What is required:
Your answer should consist of every line from the records that holds the string "MPPNTGQTLALVYGCLDEINDLRPPEEAIEKRPDVLLVGEGGSLDSLALTMLILNLERQASKMSGKEISLLDGRELEDNLARFATPAALAELVDEAVGA".

Supplied material:
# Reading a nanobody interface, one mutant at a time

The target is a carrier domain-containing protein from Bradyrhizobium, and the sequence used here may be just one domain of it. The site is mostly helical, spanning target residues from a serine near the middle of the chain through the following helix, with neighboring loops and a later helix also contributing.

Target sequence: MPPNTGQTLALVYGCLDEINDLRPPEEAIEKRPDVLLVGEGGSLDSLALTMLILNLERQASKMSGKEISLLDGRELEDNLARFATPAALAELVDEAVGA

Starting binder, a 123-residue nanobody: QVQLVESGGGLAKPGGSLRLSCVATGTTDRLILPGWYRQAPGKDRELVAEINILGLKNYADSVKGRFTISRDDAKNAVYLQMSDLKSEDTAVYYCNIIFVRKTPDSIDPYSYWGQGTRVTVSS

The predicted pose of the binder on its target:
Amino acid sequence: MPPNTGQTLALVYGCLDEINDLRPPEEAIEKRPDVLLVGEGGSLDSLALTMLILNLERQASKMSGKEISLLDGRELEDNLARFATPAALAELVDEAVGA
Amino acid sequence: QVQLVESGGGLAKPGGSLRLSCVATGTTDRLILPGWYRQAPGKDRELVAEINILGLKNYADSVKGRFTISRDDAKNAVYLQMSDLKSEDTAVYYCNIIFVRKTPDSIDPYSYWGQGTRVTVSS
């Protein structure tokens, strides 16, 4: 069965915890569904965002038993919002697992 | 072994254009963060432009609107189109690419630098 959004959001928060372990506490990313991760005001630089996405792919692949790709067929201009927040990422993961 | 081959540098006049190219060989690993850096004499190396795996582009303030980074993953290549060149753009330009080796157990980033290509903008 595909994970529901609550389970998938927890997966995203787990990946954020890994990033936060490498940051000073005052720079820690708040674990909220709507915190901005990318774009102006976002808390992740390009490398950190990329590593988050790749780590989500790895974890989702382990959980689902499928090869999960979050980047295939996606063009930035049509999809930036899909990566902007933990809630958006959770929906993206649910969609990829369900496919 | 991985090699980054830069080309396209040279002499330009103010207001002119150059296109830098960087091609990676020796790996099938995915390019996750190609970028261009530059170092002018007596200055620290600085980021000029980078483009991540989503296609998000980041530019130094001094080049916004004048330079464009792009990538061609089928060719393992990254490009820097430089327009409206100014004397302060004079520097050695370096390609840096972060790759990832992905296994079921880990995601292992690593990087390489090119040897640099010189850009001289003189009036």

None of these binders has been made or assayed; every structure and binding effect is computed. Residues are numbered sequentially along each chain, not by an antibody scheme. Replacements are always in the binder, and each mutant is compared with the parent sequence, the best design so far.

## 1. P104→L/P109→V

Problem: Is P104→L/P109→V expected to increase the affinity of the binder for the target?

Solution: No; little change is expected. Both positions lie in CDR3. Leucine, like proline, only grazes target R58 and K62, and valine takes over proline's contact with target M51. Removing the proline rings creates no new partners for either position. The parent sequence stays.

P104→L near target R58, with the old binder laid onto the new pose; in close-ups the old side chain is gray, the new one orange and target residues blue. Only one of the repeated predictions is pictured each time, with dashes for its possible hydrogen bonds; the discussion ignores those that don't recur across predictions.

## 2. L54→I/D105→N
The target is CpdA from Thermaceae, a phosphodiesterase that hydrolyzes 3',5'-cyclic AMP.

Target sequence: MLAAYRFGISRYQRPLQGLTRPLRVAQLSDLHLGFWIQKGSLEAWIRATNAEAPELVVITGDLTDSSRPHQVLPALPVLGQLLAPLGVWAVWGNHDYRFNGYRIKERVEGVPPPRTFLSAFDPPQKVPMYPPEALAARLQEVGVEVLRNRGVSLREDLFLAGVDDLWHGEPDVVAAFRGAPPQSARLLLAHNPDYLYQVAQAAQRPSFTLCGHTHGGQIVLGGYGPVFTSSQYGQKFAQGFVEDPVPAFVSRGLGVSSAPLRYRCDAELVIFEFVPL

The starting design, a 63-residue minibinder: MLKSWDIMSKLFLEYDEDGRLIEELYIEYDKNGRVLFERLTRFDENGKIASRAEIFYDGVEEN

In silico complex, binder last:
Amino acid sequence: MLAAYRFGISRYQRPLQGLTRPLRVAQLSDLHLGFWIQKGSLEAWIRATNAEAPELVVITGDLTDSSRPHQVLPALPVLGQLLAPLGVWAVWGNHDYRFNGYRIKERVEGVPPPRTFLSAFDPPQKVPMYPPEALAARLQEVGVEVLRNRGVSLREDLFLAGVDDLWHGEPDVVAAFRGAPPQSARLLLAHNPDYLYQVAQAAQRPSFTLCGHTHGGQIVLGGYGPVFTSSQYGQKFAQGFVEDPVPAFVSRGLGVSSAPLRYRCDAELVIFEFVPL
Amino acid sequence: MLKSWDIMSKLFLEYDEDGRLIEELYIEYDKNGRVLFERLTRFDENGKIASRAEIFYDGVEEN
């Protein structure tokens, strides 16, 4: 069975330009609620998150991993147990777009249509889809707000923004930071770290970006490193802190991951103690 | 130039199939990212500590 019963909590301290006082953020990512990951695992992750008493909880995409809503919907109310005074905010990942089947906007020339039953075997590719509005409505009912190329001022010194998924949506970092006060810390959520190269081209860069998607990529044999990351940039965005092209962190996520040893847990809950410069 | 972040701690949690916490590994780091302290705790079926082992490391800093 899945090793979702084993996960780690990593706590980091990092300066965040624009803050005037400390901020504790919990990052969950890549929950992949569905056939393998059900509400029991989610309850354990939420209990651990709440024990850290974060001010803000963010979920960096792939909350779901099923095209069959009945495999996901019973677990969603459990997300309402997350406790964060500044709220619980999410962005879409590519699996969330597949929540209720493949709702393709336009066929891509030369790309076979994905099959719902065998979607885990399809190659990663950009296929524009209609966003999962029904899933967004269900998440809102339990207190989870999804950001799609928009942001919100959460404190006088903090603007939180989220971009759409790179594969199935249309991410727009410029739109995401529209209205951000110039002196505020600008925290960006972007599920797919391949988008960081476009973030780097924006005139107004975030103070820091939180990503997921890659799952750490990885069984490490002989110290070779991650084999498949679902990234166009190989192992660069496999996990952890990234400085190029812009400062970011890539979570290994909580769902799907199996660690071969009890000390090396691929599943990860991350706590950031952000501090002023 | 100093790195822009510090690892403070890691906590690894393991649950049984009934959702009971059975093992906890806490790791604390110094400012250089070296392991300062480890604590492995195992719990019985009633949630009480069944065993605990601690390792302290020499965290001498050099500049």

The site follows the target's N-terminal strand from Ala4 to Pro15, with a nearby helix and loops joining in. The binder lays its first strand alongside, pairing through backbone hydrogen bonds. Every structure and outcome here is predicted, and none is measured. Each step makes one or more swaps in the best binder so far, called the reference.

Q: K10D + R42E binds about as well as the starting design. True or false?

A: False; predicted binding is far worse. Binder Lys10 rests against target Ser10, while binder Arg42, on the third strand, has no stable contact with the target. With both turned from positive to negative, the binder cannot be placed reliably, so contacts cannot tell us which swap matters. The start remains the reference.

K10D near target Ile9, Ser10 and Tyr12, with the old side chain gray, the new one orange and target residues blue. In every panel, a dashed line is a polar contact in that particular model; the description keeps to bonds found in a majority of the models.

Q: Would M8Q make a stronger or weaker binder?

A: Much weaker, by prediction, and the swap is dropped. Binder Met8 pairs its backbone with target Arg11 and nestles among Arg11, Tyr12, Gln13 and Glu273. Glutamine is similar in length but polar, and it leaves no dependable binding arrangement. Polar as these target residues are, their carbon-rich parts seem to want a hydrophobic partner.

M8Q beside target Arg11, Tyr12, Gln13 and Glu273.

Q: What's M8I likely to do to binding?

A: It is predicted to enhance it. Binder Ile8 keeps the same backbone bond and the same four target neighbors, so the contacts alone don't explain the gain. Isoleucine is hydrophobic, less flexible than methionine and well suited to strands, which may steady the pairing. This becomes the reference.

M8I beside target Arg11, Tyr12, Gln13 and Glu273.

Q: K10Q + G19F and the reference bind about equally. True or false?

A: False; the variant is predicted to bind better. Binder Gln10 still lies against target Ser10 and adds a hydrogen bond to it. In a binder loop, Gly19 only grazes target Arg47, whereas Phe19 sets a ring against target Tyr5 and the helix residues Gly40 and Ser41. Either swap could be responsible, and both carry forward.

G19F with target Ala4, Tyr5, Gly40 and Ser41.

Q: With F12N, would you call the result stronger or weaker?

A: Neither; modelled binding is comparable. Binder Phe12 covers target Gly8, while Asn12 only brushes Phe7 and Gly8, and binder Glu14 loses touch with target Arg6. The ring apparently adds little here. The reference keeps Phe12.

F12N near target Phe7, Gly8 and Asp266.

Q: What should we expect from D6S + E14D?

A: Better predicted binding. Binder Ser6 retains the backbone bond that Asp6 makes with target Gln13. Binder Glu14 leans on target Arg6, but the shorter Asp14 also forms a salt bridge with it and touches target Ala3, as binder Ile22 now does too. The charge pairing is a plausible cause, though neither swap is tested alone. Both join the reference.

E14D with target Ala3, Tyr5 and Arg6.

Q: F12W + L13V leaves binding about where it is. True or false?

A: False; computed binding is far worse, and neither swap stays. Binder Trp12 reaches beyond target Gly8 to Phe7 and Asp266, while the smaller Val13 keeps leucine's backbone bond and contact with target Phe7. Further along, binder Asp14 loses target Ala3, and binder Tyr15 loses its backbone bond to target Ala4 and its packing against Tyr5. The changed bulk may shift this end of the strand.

Task result:
Target sequence: MPPNTGQTLALVYGCLDEINDLRPPEEAIEKRPDVLLVGEGGSLDSLALTMLILNLERQASKMSGKEISLLDGRELEDNLARFATPAALAELVDEAVGA
Amino acid sequence: MPPNTGQTLALVYGCLDEINDLRPPEEAIEKRPDVLLVGEGGSLDSLALTMLILNLERQASKMSGKEISLLDGRELEDNLARFATPAALAELVDEAVGA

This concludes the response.